Your answer should be the lines below from the one with "All structures and" to the one with "## Heavy Y51H", both included, given again exactly and with nothing added.

[Extracted records]
──────────

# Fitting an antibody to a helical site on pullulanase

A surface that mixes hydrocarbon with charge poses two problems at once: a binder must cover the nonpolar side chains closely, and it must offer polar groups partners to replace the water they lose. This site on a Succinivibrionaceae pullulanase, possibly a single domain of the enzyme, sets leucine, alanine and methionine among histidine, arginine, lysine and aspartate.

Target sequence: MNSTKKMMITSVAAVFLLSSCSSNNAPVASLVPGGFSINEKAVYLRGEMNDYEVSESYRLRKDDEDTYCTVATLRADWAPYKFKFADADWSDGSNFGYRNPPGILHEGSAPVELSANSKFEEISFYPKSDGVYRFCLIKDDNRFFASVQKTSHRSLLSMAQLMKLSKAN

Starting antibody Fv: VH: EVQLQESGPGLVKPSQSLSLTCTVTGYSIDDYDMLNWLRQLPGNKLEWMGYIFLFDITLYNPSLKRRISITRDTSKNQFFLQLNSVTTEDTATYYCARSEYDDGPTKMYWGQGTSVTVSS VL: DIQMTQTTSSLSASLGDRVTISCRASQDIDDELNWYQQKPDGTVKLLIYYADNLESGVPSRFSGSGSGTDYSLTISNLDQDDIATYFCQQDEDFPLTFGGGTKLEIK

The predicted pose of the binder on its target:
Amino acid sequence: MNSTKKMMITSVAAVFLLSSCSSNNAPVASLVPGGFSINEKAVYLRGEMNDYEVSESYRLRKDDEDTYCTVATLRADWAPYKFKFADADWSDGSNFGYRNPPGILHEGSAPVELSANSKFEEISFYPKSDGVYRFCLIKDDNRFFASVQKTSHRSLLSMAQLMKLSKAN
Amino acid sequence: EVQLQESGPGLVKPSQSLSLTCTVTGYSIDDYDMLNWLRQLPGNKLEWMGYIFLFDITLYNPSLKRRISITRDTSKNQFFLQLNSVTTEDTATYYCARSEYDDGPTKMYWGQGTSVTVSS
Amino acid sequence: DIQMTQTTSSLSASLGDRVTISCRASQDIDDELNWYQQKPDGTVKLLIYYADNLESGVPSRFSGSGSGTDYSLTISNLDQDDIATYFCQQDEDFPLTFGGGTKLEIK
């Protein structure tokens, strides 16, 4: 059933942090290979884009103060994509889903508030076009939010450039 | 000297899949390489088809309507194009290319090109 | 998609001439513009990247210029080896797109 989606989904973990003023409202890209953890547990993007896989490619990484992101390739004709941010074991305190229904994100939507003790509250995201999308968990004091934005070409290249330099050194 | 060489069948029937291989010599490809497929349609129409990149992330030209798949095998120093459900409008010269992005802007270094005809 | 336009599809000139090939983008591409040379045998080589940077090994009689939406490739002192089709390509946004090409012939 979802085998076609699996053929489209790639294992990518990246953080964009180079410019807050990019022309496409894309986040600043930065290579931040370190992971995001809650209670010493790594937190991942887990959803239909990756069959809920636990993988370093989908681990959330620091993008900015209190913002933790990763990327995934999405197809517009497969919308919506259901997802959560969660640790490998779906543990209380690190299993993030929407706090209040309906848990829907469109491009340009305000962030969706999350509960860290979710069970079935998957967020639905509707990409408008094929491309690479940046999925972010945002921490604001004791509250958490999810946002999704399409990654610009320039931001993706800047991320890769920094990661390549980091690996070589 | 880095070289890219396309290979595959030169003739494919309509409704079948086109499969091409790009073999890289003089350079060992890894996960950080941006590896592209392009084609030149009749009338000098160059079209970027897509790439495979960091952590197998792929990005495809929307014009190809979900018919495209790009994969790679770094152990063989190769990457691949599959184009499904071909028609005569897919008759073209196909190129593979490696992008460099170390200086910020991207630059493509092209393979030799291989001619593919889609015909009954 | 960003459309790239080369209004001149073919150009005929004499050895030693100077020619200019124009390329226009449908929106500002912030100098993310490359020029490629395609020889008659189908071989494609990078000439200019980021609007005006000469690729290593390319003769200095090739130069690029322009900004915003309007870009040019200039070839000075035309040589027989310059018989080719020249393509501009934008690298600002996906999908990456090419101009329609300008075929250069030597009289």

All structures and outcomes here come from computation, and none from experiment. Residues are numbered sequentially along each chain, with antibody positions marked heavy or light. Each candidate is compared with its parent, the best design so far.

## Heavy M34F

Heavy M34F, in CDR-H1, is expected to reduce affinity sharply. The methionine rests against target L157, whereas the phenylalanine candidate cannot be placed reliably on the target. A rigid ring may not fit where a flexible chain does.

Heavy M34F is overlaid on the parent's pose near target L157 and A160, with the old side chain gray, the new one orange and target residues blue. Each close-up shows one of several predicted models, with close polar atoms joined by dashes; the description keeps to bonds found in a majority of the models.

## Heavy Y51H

──────────

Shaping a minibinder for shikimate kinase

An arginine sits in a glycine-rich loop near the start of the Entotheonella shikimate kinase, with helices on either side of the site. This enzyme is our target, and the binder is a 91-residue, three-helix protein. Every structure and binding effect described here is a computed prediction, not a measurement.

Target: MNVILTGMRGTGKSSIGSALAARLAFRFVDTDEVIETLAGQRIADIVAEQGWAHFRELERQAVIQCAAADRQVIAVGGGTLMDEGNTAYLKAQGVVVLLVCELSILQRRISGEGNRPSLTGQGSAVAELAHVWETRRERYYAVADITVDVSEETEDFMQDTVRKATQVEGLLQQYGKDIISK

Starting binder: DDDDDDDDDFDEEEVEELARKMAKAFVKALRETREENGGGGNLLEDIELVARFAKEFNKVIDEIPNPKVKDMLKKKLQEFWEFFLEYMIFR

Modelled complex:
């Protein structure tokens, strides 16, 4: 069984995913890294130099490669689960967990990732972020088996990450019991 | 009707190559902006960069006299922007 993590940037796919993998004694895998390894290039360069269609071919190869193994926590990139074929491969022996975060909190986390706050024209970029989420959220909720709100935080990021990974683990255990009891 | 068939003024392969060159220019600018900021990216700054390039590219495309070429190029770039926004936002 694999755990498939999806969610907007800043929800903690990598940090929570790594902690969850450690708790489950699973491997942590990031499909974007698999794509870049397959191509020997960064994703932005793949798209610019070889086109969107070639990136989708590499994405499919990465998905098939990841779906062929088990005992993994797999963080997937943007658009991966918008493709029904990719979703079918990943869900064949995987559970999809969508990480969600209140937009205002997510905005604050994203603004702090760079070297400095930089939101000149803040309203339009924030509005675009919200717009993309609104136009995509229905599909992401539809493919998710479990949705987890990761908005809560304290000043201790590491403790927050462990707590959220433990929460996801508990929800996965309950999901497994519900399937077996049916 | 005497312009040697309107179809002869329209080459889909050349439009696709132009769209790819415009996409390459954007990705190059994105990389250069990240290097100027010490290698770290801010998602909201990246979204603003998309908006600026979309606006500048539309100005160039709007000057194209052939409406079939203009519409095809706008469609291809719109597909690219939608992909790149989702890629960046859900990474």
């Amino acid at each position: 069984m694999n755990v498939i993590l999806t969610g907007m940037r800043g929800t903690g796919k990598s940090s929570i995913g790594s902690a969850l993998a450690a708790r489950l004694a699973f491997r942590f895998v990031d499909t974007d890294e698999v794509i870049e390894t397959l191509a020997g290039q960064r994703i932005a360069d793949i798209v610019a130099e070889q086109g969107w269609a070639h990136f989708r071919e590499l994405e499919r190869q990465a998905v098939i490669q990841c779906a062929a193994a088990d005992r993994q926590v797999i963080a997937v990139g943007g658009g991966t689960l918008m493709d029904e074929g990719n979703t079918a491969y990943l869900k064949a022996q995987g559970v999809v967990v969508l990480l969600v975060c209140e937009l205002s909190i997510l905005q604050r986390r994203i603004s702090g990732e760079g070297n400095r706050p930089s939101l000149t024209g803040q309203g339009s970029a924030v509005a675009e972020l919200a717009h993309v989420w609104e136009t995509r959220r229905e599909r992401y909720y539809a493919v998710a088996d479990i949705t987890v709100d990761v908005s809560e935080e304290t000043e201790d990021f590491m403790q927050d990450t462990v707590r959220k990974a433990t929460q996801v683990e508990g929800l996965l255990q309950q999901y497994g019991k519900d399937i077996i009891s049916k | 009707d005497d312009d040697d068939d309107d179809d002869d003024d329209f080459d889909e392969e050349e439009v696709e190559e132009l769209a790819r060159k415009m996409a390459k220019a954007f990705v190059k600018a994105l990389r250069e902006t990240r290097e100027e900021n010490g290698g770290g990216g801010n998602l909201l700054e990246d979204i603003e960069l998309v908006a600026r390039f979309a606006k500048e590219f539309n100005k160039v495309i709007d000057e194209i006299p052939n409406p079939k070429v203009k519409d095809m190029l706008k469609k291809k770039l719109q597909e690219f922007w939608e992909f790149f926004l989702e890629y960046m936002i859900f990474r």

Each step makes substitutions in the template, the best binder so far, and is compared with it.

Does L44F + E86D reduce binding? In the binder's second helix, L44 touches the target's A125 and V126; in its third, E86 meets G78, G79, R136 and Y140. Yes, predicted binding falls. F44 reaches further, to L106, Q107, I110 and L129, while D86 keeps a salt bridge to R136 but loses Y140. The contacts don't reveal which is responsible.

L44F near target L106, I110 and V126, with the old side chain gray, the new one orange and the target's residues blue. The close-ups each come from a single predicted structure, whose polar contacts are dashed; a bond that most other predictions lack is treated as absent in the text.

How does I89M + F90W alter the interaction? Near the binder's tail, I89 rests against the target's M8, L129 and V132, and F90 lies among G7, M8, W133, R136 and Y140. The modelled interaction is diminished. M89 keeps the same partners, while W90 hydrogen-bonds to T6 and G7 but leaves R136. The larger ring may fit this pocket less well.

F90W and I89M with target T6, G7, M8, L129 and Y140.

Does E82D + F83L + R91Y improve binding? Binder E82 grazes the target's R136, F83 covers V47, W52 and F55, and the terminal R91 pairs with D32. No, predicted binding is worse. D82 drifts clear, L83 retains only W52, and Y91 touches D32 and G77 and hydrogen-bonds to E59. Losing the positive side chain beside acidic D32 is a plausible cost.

──────────

**Solution:**
All structures and outcomes here come from computation, and none from experiment. Residues are numbered sequentially along each chain, with antibody positions marked heavy or light. Each candidate is compared with its parent, the best design so far.

## Heavy M34F

Heavy M34F, in CDR-H1, is expected to reduce affinity sharply. The methionine rests against target L157, whereas the phenylalanine candidate cannot be placed reliably on the target. A rigid ring may not fit where a flexible chain does.

Heavy M34F is overlaid on the parent's pose near target L157 and A160, with the old side chain gray, the new one orange and target residues blue. Each close-up shows one of several predicted models, with close polar atoms joined by dashes; the description keeps to bonds found in a majority of the models.

## Heavy Y51H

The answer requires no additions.